[Given information Boundary: Start]
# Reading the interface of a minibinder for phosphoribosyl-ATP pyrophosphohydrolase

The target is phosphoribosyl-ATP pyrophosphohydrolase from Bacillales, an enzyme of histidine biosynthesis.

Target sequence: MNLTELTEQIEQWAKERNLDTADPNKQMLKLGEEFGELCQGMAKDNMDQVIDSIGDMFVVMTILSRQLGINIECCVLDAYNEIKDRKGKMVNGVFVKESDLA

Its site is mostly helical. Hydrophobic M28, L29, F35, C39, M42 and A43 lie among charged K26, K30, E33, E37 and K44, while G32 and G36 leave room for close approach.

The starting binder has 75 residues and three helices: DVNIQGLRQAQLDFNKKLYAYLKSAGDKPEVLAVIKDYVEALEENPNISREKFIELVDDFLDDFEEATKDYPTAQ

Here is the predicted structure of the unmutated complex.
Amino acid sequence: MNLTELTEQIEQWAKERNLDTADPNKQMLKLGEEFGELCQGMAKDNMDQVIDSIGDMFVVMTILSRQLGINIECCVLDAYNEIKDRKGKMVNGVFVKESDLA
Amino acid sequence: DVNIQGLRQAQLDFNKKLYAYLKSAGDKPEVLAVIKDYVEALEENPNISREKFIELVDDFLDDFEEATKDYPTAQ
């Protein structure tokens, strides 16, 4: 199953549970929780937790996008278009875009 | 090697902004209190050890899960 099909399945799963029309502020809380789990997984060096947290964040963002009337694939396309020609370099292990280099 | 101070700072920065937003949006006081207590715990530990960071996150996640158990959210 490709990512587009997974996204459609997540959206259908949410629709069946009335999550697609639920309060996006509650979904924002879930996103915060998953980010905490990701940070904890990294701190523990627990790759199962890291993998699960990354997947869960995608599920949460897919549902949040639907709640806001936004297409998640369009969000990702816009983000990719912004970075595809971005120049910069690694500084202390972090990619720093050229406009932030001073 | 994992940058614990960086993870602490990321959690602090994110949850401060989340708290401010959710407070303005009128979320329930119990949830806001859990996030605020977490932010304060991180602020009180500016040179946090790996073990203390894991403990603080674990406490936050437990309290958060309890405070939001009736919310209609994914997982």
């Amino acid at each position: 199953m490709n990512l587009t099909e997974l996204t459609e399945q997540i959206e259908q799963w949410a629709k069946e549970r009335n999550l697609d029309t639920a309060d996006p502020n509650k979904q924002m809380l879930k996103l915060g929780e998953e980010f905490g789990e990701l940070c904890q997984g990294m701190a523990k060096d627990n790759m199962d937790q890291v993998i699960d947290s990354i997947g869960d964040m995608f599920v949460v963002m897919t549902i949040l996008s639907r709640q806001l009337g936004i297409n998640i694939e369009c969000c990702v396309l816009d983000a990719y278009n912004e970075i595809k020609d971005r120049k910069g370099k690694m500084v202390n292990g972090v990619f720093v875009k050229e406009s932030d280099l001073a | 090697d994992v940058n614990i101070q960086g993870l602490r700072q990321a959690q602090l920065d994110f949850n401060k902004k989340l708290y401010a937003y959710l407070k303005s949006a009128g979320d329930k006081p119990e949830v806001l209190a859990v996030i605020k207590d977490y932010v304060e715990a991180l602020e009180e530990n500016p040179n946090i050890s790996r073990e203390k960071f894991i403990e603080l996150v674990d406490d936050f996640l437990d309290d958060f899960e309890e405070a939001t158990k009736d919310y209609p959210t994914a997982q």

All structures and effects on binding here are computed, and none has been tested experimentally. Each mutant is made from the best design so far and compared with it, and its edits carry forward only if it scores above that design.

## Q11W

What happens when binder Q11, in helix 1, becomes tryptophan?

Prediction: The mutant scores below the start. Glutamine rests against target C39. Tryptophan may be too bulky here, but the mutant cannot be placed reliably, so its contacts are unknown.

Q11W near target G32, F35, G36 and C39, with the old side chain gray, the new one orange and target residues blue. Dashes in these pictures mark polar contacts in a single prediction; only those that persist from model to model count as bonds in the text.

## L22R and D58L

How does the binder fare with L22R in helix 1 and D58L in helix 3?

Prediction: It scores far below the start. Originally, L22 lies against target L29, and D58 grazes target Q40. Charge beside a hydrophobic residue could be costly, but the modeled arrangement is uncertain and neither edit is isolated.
[Given information Boundary: End]
Report every line of the records that contains the word "mutant".

All structures and effects on binding here are computed, and none has been tested experimentally. Each mutant is made from the best design so far and compared with it, and its edits carry forward only if it scores above that design.
Prediction: The mutant scores below the start. Glutamine rests against target C39. Tryptophan may be too bulky here, but the mutant cannot be placed reliably, so its contacts are unknown.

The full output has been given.